Михалыч доставал из книжного шкафа большой географический атлас и начинал водить пальцем по карте, где был изображён район Байкала. Мы с Серёжей не отрываясь следили за движением пальца но таинственным значкам на листе бумаги, изображавшим горы, реки, озёра. Наконец Михалыч находил то, что искал.

— Вот оно!

— Ну что ж, это рядом с Иркутском? — спрашивала мама.

— Ну, как тебе сказать, не очень, конечно. — Михалыч прикидывал по масштабу. — Вёрст полтораста в сторонку. Но зато в самую глушь тайги. Боже, какие там, наверное, места!

— А железная дорога туда подходит? — допытывалась мама.

— Ах, оставь, пожалуйста! — негодовал Михалыч. — Тебе обязательно нужно, чтобы железная дорога под боком была. Там и без этого отлично люди обходятся. Кибитка, подвесной самовар, и летишь на перекладных через долины, через увалы. Кругом простор!..

— А как же ребят учить? Уж в Черни гимназии нет, а там, наверное, вообще никакой школы!

— Да, вот с этим, должно быть, туговато, — грустно вздыхал Михалыч. — Ну что ж, если это место не подходит, поищем другое. Да вот хоть, к примеру, под Астраханью, в плавнях Волги. Чем не житьё? Кругом болотные топи, заросли, целые моря камышей.
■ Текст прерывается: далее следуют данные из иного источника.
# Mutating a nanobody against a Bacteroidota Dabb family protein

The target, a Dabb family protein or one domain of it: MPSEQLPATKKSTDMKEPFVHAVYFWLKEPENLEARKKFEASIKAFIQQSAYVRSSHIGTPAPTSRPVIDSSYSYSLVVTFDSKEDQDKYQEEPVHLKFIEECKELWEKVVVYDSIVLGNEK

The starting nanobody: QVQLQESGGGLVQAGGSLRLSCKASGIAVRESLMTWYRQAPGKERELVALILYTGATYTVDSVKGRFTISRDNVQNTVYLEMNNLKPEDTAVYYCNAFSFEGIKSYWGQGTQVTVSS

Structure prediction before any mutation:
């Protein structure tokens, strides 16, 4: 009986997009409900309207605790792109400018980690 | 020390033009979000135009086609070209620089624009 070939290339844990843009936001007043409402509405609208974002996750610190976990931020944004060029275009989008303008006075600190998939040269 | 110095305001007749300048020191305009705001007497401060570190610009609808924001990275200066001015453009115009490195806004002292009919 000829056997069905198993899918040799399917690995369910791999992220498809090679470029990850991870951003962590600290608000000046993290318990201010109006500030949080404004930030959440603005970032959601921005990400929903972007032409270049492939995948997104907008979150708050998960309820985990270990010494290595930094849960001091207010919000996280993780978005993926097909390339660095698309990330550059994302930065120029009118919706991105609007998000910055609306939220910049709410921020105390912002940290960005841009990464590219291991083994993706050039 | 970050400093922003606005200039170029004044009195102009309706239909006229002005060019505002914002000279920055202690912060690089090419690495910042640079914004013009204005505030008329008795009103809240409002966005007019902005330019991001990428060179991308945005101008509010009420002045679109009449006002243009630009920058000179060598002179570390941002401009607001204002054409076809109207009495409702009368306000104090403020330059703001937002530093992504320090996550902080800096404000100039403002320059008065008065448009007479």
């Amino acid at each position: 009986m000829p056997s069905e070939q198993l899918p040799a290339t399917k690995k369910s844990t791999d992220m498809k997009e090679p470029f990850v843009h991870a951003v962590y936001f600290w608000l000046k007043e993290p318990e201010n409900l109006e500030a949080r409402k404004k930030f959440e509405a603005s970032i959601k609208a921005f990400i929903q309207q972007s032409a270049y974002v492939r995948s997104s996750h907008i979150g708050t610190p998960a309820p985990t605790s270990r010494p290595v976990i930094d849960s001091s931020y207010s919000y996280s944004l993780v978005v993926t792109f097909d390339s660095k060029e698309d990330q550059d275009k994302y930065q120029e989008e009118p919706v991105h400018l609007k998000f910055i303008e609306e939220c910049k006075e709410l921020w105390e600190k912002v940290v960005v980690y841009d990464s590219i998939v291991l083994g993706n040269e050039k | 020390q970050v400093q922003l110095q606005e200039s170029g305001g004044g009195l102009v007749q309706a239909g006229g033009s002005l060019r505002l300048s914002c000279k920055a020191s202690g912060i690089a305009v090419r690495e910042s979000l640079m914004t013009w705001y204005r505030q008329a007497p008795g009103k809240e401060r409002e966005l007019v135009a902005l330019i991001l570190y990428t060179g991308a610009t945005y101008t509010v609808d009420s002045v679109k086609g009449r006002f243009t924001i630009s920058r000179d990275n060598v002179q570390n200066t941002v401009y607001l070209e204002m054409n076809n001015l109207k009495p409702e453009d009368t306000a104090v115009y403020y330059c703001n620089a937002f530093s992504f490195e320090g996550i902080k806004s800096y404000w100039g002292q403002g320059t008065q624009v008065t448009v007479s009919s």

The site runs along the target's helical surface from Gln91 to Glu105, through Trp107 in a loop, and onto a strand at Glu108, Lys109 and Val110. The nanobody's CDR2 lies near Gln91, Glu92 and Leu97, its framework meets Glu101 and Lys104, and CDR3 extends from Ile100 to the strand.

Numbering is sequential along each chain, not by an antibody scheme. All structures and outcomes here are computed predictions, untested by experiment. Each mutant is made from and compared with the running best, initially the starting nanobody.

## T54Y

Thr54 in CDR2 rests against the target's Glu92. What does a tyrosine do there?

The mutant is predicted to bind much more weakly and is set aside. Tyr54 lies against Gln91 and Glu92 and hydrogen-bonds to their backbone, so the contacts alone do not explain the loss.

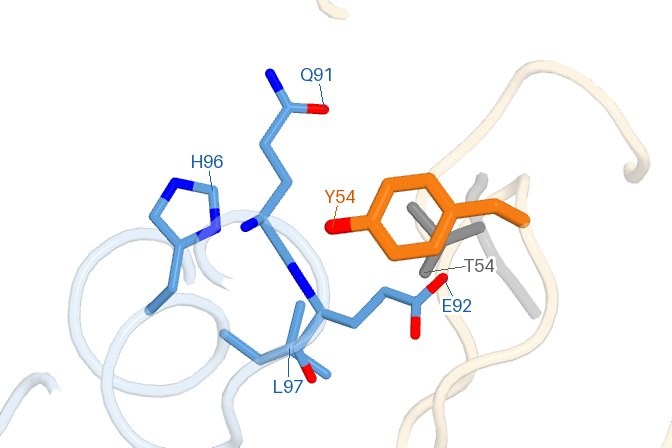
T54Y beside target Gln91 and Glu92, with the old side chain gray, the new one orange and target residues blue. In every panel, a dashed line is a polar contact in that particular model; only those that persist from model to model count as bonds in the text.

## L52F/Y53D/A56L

А в них гуси, утки, пеликаны… Одной охотой прожить можно.

Мама слушала и только покачивала головой:

— Ох уж мне эти планы, проекты…

Правда, дальше планов дело не шло, и мы год за годом безвыездно жили в Черни.

Собственного домика у нас не было, мы снимали чей-нибудь на несколько лет. Так мы за всю жизнь в Черни переменили три квартиры. Вначале жили у самой реки, потом переехали в домик напротив земства, а когда его продали другим владельцам, переселились в такой же одноэтажный дом, возле церкви Николы. В нём мы прожили около десяти лет; в нём прошло всё моё детство. Этот дом я вижу и сейчас, как наяву, с его небольшими уютными комнатками, с белыми изразцовыми печами, с керосиновой лампой, висящей над обеденным столом, с неторопливым тиканьем старинных стенных часов.

Сразу за домом был просторный зелёный двор, а дальше — старый, заглохший садик. Наверное, он был совсем невелик, но в детстве казался мне огромным и даже таинственным, особенно зимой, когда сплошь был завален снегом.